Пришел врач. Осмотрел тебя, прослушал сердце и подтвердил: переутомление. Дал тебе что-то понюхать, что-то влил в рот, ты открыла глаза, нащупала руками края скамейки, ухватилась за них, чтобы подняться. Врач помог тебе и сказал:

— В постель, в постель!.. Кто ее проводит?

— Олег, давай ты, — сказала мне начальница. — Если что, так и на руках. Ничего, ничего, ступай! Я подежурю! Черников вымотался, сам еле на ногах держится.

Ты жила неподалеку от станции, в вагоне-теплушке. В твой вагон мне пришлось тебя даже внести: уж очень ты была слаба, едва не упала, когда я ступил на лестницу.

Как сейчас помню, у тебя там против двери стояла железная печь, а по обе стороны от нее вагон перегораживали занавески.
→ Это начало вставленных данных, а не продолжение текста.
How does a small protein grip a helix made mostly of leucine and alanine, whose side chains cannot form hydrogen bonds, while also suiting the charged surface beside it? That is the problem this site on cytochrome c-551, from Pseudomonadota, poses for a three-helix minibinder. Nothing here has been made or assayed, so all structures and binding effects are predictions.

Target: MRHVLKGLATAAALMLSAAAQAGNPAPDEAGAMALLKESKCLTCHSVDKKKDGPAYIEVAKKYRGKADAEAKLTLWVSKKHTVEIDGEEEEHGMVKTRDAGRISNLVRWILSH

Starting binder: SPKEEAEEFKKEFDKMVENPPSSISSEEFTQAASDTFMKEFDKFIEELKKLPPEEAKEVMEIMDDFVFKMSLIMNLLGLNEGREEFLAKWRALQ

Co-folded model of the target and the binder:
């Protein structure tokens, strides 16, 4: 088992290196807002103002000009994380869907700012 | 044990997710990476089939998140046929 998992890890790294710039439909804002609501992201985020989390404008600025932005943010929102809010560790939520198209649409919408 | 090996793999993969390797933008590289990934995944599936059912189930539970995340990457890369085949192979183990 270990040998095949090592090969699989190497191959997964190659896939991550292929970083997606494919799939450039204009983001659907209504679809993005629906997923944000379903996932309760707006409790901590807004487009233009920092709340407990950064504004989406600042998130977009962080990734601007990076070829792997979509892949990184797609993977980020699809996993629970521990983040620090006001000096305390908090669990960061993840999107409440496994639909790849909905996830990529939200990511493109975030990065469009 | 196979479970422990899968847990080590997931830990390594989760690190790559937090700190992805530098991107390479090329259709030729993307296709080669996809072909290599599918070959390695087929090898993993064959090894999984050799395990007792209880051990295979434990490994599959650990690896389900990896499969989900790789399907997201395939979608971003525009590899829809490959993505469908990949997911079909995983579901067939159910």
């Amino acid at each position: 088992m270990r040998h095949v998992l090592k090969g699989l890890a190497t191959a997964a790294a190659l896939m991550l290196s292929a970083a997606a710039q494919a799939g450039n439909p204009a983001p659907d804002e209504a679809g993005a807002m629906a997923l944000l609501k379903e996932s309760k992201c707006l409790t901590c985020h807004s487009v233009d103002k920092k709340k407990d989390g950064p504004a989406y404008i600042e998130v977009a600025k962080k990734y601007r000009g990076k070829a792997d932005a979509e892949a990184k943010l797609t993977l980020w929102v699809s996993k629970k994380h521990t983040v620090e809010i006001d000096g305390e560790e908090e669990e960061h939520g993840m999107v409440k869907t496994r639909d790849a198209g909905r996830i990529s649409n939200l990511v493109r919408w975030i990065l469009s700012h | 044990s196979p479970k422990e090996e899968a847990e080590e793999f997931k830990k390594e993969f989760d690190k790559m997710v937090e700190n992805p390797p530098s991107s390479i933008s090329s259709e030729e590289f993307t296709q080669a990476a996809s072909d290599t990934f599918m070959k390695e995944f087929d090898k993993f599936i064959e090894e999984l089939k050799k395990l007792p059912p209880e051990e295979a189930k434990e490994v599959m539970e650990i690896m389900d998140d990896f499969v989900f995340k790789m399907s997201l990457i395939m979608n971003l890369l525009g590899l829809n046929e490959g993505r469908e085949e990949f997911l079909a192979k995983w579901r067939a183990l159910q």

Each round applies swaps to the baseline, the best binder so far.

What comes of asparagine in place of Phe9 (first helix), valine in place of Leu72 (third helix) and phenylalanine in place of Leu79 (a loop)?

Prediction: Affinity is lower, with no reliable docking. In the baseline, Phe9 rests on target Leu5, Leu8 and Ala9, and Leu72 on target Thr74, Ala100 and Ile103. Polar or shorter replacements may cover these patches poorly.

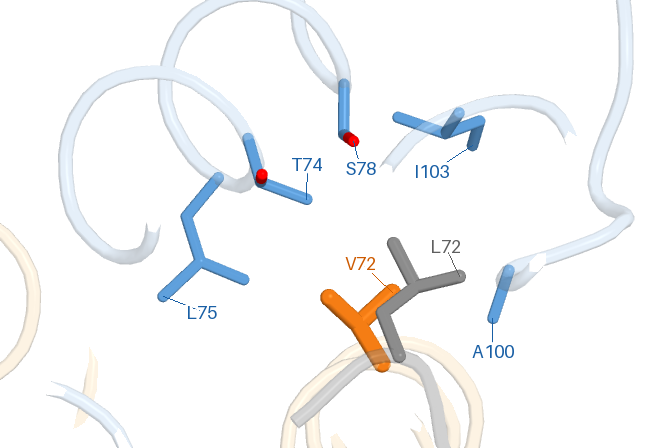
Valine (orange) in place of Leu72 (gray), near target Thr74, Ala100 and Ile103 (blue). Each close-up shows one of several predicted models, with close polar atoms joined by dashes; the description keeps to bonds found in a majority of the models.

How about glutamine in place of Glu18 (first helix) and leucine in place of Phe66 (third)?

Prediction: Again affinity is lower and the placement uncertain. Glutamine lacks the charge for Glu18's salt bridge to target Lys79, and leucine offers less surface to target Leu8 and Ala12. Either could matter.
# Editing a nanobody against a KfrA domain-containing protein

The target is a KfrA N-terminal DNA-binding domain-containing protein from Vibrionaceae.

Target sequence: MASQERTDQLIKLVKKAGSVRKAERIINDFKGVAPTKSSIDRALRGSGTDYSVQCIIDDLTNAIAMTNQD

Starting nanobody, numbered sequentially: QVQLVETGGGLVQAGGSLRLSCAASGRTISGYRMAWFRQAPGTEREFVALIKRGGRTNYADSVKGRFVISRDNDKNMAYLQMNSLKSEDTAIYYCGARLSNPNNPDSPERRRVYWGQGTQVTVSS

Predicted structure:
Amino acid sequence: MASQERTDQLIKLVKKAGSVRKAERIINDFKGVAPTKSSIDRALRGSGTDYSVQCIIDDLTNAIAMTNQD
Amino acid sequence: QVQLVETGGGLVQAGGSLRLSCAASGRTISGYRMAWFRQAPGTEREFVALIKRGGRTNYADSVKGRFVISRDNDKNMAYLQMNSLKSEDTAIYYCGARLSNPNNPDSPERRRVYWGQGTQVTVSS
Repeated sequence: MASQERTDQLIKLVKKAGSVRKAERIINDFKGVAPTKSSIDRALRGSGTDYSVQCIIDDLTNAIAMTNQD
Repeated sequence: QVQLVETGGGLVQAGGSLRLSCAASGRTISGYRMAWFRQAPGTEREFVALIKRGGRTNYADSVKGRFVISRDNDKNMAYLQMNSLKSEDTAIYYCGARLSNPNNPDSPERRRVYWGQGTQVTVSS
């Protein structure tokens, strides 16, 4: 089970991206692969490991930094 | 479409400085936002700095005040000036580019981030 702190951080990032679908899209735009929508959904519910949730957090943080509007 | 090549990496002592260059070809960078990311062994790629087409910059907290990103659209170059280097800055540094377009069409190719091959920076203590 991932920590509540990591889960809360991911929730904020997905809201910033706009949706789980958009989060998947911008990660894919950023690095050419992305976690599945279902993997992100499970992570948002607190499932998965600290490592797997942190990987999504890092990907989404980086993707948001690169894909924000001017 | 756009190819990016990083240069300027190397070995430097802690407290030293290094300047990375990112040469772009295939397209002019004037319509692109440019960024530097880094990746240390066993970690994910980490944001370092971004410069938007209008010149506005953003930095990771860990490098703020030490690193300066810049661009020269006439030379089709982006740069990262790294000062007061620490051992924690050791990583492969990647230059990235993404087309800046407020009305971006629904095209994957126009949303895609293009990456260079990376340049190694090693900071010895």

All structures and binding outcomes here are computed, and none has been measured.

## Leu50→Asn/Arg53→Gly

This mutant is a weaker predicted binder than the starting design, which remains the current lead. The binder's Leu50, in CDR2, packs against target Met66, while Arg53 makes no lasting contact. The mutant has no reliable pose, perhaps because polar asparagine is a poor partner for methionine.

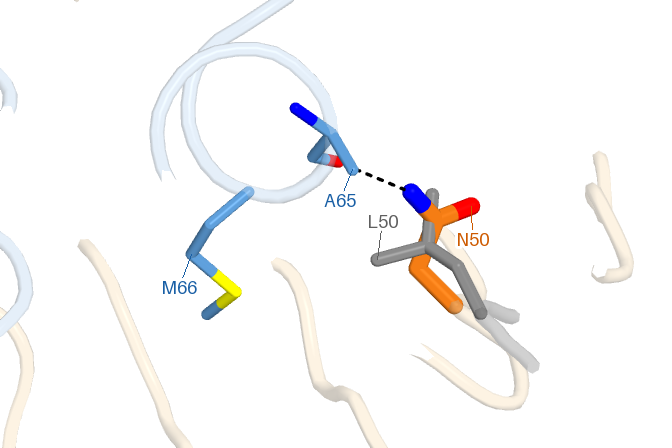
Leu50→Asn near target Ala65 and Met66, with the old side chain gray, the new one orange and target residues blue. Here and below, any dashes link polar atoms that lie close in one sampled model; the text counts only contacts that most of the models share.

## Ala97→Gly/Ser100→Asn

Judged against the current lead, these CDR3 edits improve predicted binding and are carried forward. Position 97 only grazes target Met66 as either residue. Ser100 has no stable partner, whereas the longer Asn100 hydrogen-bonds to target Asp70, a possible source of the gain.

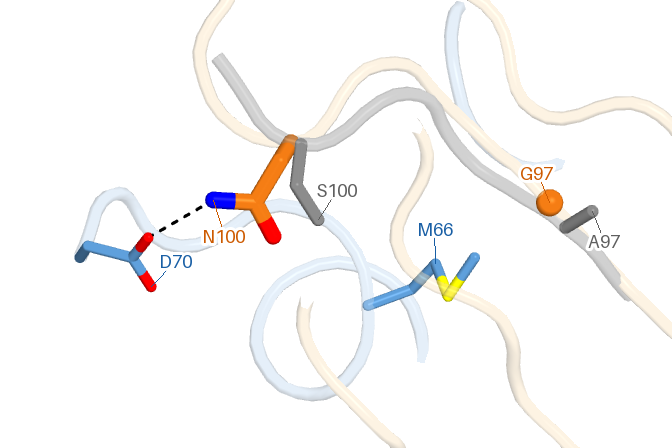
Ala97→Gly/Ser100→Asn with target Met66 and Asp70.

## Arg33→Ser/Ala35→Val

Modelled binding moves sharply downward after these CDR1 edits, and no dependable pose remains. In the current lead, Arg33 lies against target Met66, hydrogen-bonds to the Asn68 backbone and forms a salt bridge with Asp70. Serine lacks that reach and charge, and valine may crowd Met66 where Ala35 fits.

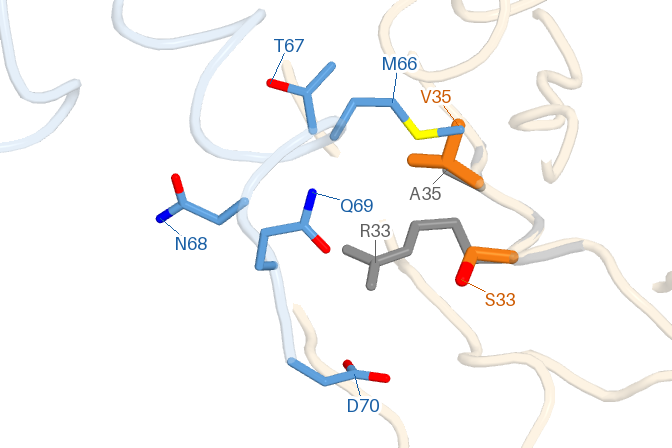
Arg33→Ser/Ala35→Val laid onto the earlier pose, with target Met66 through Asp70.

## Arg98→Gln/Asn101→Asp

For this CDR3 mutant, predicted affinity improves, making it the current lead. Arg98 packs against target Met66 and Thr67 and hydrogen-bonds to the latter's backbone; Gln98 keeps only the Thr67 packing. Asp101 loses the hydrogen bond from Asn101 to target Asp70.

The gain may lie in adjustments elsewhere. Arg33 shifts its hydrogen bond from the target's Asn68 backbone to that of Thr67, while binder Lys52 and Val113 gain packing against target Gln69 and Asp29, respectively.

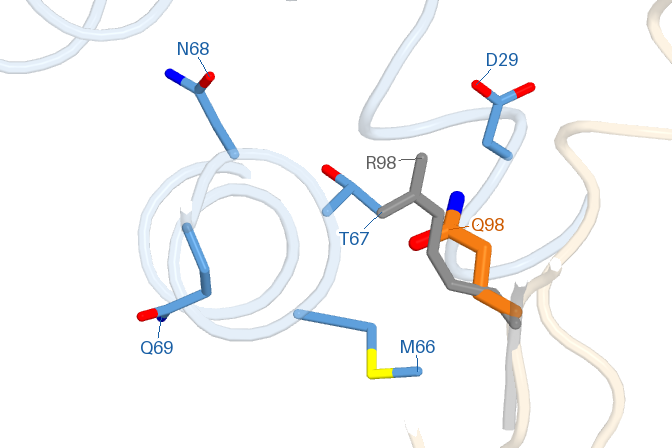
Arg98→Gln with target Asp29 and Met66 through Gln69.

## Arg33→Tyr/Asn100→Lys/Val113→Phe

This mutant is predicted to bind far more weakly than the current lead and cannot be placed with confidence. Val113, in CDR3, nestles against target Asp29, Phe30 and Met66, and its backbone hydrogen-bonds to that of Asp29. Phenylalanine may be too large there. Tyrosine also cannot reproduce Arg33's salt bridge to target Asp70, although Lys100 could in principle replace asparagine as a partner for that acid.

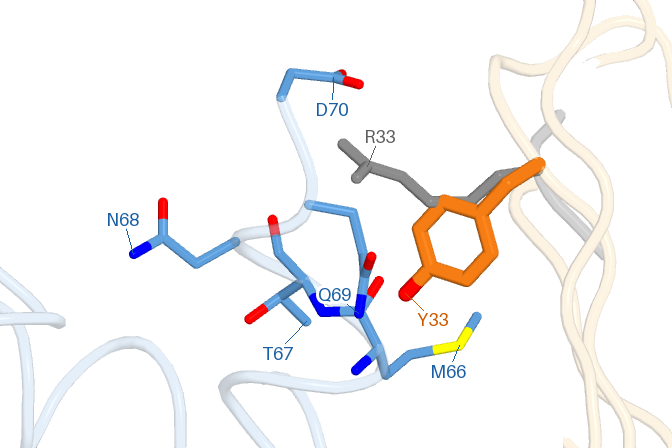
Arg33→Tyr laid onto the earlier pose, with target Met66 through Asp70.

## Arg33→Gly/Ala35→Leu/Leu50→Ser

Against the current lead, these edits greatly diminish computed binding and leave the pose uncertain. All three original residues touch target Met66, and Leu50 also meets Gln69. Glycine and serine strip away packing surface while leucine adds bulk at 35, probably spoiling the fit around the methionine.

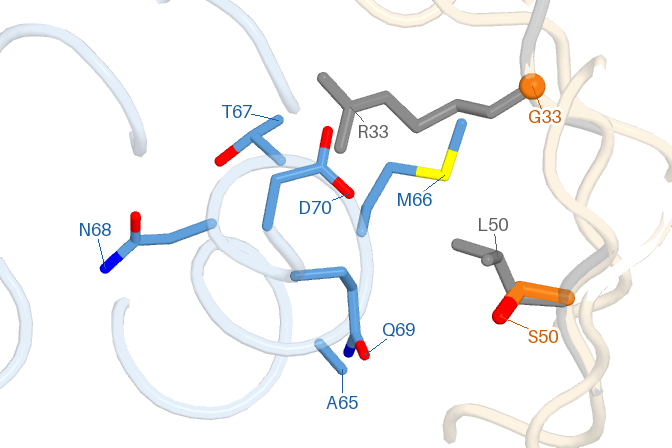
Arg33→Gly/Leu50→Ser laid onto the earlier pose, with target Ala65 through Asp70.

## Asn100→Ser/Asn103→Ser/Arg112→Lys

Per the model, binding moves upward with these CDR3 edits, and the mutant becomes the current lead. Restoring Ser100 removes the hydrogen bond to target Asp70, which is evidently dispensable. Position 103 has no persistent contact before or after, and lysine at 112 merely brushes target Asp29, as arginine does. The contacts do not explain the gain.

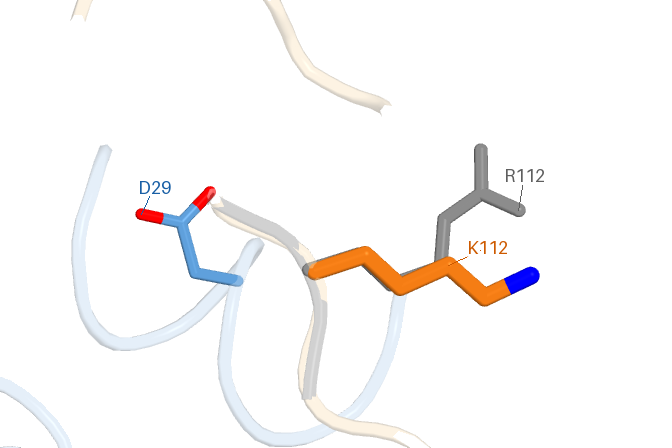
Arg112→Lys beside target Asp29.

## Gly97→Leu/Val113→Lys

За одной занавеской жила супружеская пара, а за другой — ты и еще три девушки.

Все были на работе, печь остыла. Я притащил обрезки досок, чтобы затопить ее. А ты раздевалась у себя, за полосатой, из матрасной ткани, занавеской. Тебя почти не было слышно. И когда я шел с тобой сюда, ты тоже молчала. Лишь когда спускались из дежурки, сказала: «Я дошла бы, напрасно вы…» Я подумал: такая ты всегда — молчком да молчком. Получишь задание и только головой кивнешь; даже если по телефону тебе что скажут, только и ответишь: «Я поняла». И никогда никаких ошибок.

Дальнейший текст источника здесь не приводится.